沿着河边新铺的青石板步道,三人走得缓慢。
冬日的河水清浅了许多,却因此更加澄澈见底。
空气清冽干净,吸进肺里带着微微的凉意,却让人精神一振。
步道两侧,特意保留的枯黄芦苇在风中轻轻摇曳,出沙沙的细响。
偶尔有不知名的水鸟被脚步声惊起,“扑棱棱”从近岸的草丛中飞向对岸,翅膀划破寂静的声音格外清晰,旋即,更深的宁静又笼罩下来。
周老走在前头,拄着一根朴素的手杖,脚步却很稳健。
他的目光不时掠过河面,又投向远处轮廓和缓的山峦,最后落在眼前这片看似沉睡、实则内蕴生机的土地上。

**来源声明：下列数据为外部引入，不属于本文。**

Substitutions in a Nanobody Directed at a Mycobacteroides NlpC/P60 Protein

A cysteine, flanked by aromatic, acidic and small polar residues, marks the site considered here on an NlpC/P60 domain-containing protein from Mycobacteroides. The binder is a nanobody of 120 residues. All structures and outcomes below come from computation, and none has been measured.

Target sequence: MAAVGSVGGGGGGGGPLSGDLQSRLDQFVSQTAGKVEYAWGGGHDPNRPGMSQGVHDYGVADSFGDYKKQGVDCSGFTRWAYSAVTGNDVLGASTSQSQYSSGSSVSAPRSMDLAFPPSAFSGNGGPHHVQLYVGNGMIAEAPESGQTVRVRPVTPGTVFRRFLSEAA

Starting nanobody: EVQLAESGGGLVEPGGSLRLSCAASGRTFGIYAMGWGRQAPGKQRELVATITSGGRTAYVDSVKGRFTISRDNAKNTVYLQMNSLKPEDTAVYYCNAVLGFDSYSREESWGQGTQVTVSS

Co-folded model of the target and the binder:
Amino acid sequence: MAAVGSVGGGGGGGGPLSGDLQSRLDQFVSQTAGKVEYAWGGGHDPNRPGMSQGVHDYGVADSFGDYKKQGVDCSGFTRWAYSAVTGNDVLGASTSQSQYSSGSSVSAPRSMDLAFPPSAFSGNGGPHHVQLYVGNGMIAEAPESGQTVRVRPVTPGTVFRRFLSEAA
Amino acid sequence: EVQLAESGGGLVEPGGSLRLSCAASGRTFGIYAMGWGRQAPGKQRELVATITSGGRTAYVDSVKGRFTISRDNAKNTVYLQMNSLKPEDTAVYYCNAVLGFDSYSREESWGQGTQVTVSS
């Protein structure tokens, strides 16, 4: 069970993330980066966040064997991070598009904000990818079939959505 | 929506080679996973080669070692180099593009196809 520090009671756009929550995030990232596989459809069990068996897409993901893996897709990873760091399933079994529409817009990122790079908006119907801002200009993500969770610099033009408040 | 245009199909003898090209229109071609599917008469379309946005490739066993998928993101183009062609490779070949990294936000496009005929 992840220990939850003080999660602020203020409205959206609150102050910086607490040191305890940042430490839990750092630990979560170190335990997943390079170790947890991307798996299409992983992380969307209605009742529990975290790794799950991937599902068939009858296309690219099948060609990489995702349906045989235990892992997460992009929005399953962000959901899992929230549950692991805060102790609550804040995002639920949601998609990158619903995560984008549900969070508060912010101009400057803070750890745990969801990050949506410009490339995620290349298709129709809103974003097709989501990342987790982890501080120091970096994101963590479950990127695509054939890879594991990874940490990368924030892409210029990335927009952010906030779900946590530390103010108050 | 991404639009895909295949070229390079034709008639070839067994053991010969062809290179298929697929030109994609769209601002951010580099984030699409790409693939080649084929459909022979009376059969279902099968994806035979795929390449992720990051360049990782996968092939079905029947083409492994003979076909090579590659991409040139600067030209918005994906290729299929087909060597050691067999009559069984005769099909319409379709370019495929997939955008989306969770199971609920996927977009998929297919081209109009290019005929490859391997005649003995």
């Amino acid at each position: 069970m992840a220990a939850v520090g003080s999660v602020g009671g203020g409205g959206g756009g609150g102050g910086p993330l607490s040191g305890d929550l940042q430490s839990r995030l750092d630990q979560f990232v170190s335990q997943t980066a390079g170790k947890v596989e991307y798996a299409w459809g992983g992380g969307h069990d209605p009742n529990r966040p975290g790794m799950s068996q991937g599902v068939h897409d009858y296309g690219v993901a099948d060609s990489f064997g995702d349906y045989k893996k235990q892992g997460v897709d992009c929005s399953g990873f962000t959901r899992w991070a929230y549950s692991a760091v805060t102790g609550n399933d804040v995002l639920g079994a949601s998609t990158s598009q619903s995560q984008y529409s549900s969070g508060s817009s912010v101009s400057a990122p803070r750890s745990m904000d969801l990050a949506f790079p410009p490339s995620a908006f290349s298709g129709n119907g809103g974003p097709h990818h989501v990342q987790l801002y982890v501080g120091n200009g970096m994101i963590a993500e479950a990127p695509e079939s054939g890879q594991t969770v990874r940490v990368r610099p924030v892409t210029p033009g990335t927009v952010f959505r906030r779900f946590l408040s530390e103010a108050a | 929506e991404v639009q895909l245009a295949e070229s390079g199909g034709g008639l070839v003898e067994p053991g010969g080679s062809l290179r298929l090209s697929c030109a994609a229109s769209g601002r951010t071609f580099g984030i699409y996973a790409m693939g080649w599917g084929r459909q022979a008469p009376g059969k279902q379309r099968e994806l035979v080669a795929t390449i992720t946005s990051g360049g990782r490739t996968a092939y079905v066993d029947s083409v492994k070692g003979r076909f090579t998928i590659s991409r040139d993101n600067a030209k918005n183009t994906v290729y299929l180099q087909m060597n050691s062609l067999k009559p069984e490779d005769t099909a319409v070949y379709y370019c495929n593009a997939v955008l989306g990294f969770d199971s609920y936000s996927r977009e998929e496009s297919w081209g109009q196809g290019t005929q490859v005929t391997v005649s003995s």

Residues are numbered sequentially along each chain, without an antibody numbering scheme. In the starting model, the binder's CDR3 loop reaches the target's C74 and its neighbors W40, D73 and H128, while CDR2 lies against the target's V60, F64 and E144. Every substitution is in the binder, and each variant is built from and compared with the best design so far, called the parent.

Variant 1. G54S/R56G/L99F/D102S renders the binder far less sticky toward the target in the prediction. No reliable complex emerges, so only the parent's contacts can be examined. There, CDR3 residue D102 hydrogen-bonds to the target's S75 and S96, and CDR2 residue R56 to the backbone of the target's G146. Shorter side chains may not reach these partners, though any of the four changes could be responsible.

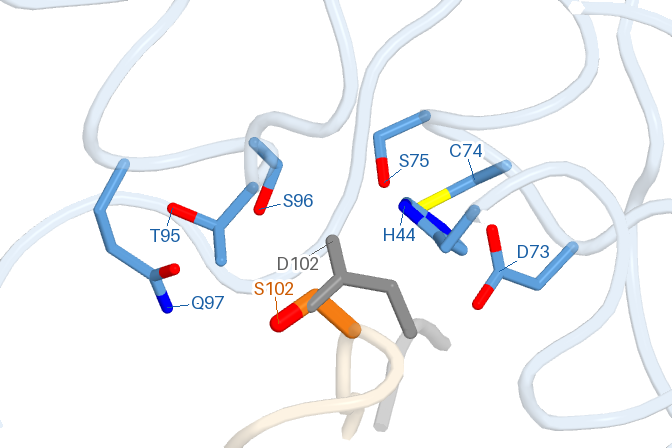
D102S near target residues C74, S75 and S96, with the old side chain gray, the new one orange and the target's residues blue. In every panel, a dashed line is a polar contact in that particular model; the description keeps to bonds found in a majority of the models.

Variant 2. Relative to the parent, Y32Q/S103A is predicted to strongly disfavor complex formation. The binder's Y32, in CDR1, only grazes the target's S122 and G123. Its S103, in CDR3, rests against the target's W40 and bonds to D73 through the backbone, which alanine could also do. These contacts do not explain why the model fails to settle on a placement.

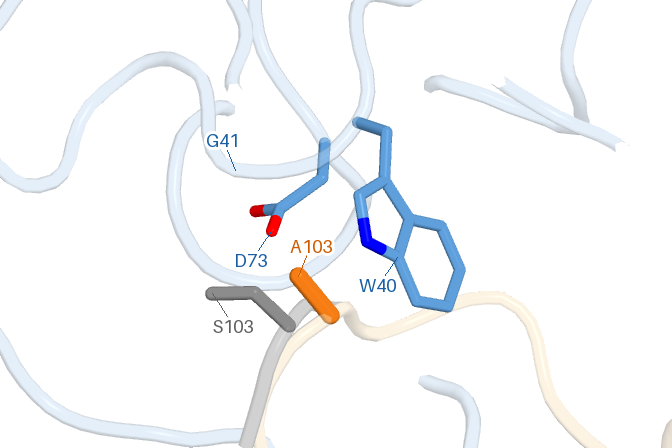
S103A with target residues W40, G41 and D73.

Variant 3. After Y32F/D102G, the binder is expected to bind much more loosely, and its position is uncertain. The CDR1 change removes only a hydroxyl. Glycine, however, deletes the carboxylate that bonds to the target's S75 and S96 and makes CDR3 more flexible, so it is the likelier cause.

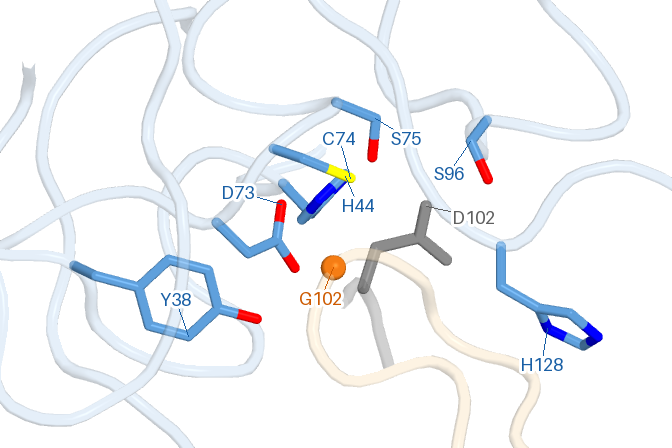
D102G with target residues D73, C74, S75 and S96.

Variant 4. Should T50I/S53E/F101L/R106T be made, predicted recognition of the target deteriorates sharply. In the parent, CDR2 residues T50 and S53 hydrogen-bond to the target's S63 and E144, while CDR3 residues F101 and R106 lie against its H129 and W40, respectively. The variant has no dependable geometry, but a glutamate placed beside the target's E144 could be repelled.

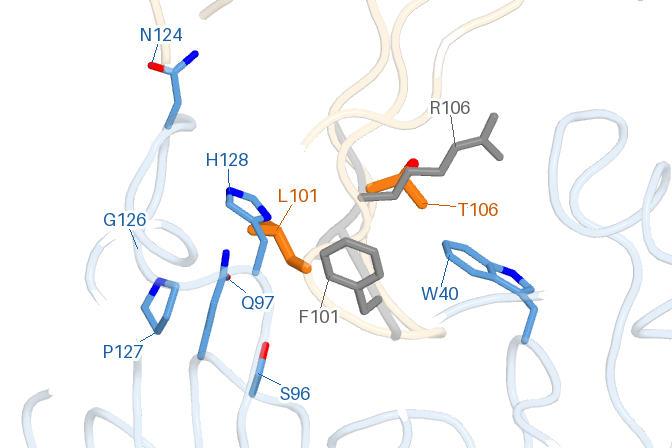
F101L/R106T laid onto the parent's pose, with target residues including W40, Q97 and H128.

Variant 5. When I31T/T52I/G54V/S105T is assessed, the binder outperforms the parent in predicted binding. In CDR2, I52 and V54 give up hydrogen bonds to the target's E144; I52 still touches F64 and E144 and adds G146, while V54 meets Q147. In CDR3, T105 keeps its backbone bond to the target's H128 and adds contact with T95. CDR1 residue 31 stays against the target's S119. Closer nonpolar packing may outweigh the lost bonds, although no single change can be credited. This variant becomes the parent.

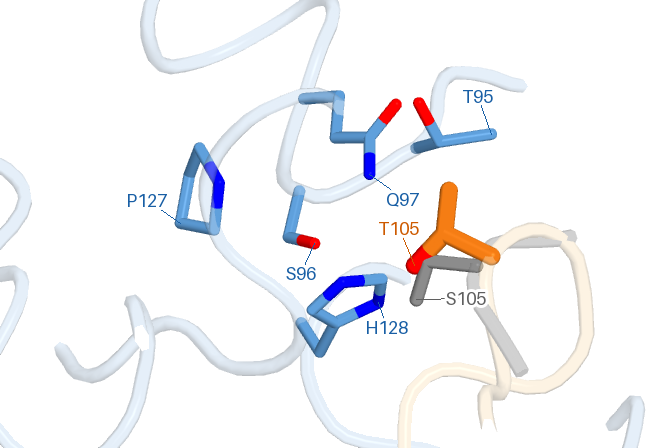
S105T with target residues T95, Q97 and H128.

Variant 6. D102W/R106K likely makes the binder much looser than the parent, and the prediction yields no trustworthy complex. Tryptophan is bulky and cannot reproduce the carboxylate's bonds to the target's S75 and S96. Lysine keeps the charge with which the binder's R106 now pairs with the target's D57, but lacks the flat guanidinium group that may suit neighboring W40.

“这条河,”他忽然停下脚步,用手杖虚点了点因冬季结冰而缓慢的水流,声音在空旷的田野间显得沉缓而有力,
“要保护好。水是活气,水好,地气才好,这片园子的根本才稳。”
苏寒紧随其后,闻言郑重地点头:
“爷爷放心,河道疏浚和生态维护是园区规划的第一要务。
已经请了专业的环保团队,建立了定期的水质监测点。
上游也做了防护隔离,确保没有工业或生活污染进来。
墨老当初勘测时也说,这‘玉带水’是此地灵秀所在。”
周老“嗯”了一声,脸上露出满意的神色,继续向前走去。
不多时,便来到了那片规整的药田边缘。
虽是冬季,大部分药材的地上部分已经枯萎或进入休眠,
但田垄整齐划一,土壤黝黑,在冬日阳光下泛着油润的光泽。
老爷子忽然弯下腰,也不嫌泥土沾手,从田埂边抓了一把土,放在掌心,用拇指和食指细细捻开。
土质松软细腻,带着潮湿的凉意,却并无粘腻板结之感。
“土质不错。”
他判断道,抬头看向苏寒,眼中带着考究,“看来你没少在这地上花心思。”
苏寒在他身旁蹲下,也伸手触摸着泥土,眼神变得格外专注柔和,仿佛在感受某种无形的脉搏。
“是的,爷爷,”
她的声音很轻,却带着一种确凿无疑的感知力,
“这片土地……很特别。它蕴含的‘地气’,或者说自然能量,远比普通土地要充盈、活跃。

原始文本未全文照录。